In today’s competitive real estate market, buyers are writing heart-warming letters to sellers about why they would be the best owners for the treasured family homestead. Sellers with a handful of competitive offers are often making decisions based on their interactions with the prospective buyers. Emotions are trumping the fact that selling a home is a sophisticated legal transaction and should be treated as such.
Much as they may like to get to know the buyers of their treasured family homestead, sellers should keep their distance. Friendly banter between buyer and seller could result in legal headaches down the road for the sellers.
Sample Legal Case
I recently defended the seller in this case:
In 2006, the Fowlers (a fictitious name) put their home of 35 years on the market. The history of the Fowlers’ connection to this land dated back to the 1930s, when Mr. Fowler’s father purchased a farm. Mr. Fowler had been raised on the farm, portions of which had been used for various activities over the years including a pig farm and a town dump from 1955 to 1978. In the late 1960s, Mr. Fowler’s father carved out a roadside house lot from the farm and deeded it to his son. Mr. Fowler built a home for his family on the lot.
While this home was on the market, the Fowlers felt it was important to be present for every showing to keep their dogs under control. During one of the showings, a prospective buyer chatted with Mr. Fowler while he was minding his dogs in the breezeway. The potential buyer asked, “What was all that land?” Mr.
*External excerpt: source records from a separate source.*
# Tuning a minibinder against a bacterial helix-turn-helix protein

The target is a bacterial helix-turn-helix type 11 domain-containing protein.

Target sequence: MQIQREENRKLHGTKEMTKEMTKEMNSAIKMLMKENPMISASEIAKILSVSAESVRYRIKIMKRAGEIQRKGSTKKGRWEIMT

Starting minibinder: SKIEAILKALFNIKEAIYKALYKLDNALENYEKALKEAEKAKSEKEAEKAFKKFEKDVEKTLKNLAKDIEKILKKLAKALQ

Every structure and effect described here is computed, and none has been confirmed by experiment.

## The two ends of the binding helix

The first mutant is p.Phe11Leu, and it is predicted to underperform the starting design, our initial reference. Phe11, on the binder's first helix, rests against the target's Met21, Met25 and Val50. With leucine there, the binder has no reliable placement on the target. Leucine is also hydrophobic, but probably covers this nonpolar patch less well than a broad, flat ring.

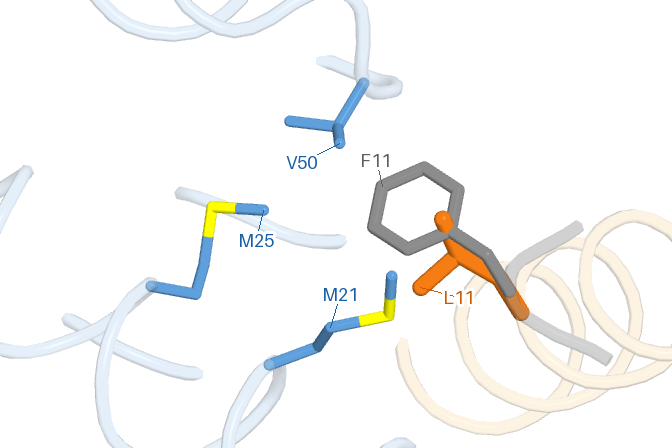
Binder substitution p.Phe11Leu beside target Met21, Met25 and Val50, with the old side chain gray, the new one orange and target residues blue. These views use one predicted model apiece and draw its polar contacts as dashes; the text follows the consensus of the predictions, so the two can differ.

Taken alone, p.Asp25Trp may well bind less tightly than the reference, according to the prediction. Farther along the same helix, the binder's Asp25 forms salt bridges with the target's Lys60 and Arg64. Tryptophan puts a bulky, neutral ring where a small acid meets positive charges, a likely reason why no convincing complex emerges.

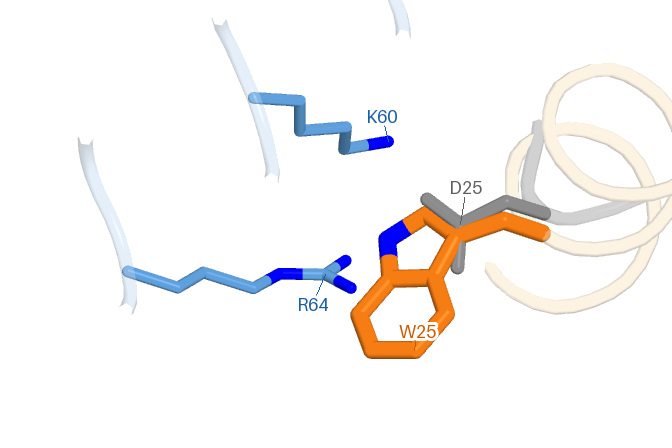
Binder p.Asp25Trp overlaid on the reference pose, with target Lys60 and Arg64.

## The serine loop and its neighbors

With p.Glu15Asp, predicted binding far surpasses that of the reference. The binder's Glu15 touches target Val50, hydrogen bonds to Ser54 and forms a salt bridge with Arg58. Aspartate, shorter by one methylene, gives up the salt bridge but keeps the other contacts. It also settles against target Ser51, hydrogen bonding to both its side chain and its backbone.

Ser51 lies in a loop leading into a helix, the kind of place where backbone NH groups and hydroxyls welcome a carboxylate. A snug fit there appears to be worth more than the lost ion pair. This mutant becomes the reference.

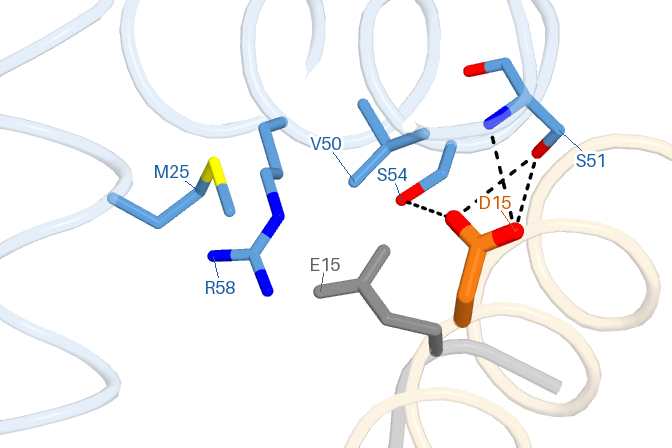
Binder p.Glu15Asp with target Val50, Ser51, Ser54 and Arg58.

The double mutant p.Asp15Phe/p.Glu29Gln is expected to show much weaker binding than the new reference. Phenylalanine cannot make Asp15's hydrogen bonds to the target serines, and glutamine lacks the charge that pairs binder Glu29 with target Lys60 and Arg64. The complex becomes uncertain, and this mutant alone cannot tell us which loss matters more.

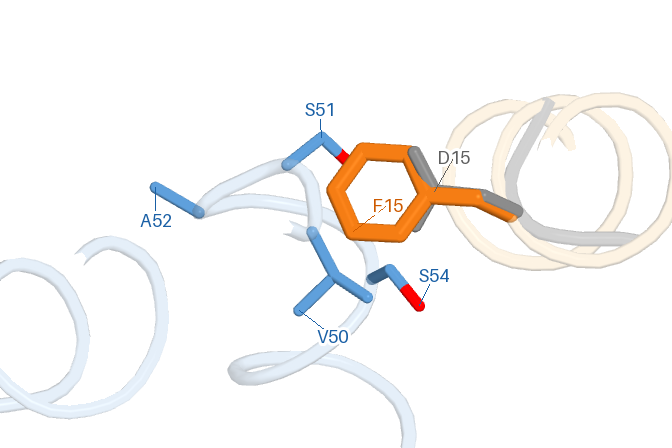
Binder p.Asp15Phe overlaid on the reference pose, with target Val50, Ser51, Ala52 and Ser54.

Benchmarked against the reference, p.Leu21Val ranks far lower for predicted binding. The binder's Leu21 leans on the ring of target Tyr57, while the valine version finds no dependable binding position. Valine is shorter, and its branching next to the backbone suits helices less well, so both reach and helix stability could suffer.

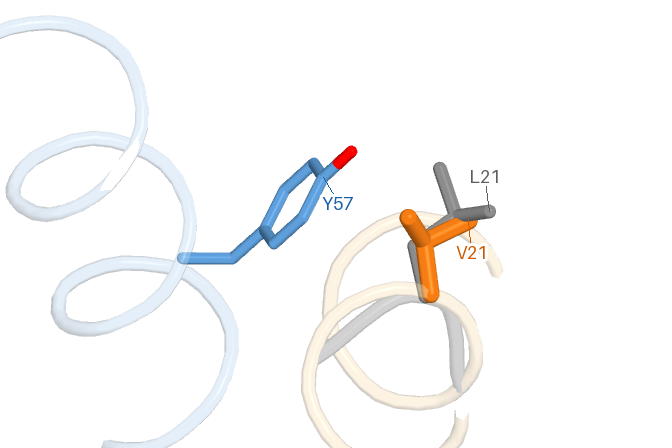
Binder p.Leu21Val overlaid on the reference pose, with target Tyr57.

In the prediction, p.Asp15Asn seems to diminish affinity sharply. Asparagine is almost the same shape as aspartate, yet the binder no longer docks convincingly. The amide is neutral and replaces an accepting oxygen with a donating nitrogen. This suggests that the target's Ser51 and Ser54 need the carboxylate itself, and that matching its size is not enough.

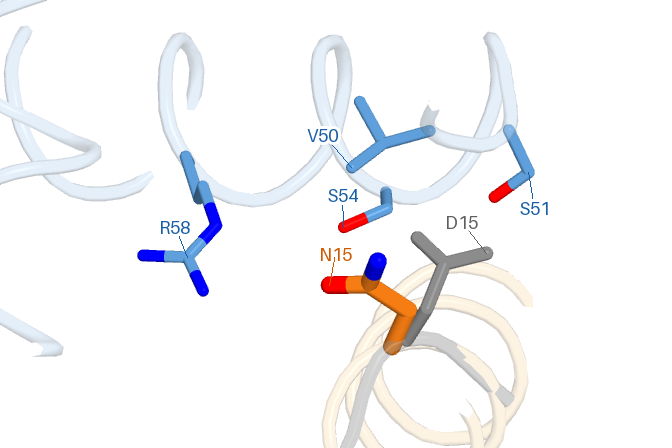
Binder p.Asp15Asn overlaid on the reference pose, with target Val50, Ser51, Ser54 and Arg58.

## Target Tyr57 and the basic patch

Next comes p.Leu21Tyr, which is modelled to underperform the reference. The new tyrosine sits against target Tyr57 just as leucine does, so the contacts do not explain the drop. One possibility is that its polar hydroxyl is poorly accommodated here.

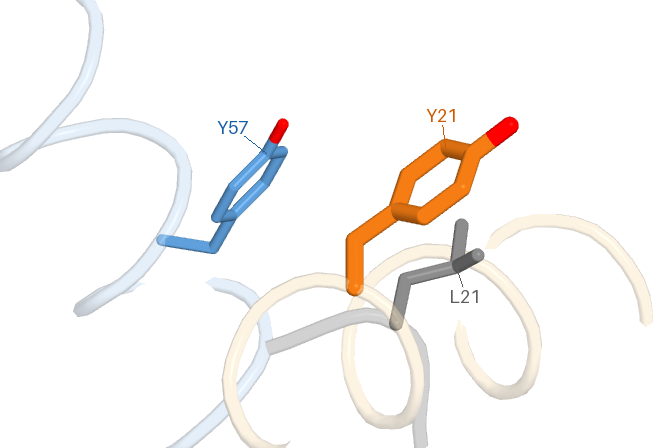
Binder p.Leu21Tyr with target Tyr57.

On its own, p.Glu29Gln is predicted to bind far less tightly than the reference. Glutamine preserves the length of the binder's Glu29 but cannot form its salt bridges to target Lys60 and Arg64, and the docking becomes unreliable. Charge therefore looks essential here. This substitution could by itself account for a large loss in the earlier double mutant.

Fowler answered by pointing out the old farm house where he had grown up and told the buyer that the property used to be his father’s pig farm. Mr. Fowler never mentioned that part of the property had been used as the town dump from 1955 to 1978.
The potential buyer subsequently purchased the property in August 2006. The Fowlers moved on to Florida. The buyers sued the sellers in 2008, in Massachusetts, for claims of fraud, intentional infliction of emotional distress and civil conspiracy — all because Mr. Fowler shot the breeze in the breezeway and he failed to disclose the adjacent farm had been used as a town dump in the course of the conversation.
The sellers had no choice but defend the lawsuit which, after five years of discovery and motions, went to a jury trial in the Norfolk Superior Court. After five days of trial and two days of deliberation, the jury returned a verdict for the Fowlers because the buyers did not reasonably rely on the conversation in the breezeway.
Simple Steps to Reduce Seller Liability
Loose lips really can sink ships in real estate transactions. The best way to minimize seller liability is to keep the buyer/seller relationship as formal and separate as possible. I recommend that:
- Buyers and sellers never meet in person;
- Buyers should be informed by the seller’s real estate broker if the buyer has a question they deem important. The question should be asked in writing and the seller should answer in writing; and
- Attorneys for sellers should add a clause to the purchase and sale agreements that states “any questions the buyer(s) have deemed important have been asked in writing and the seller(s) have answered those questions in writing, and attached are copies of the questions and answers.” If the buyer(s) have asked no questions then the purchase and sale agreement should state “The buyer(s) have asked no questions.”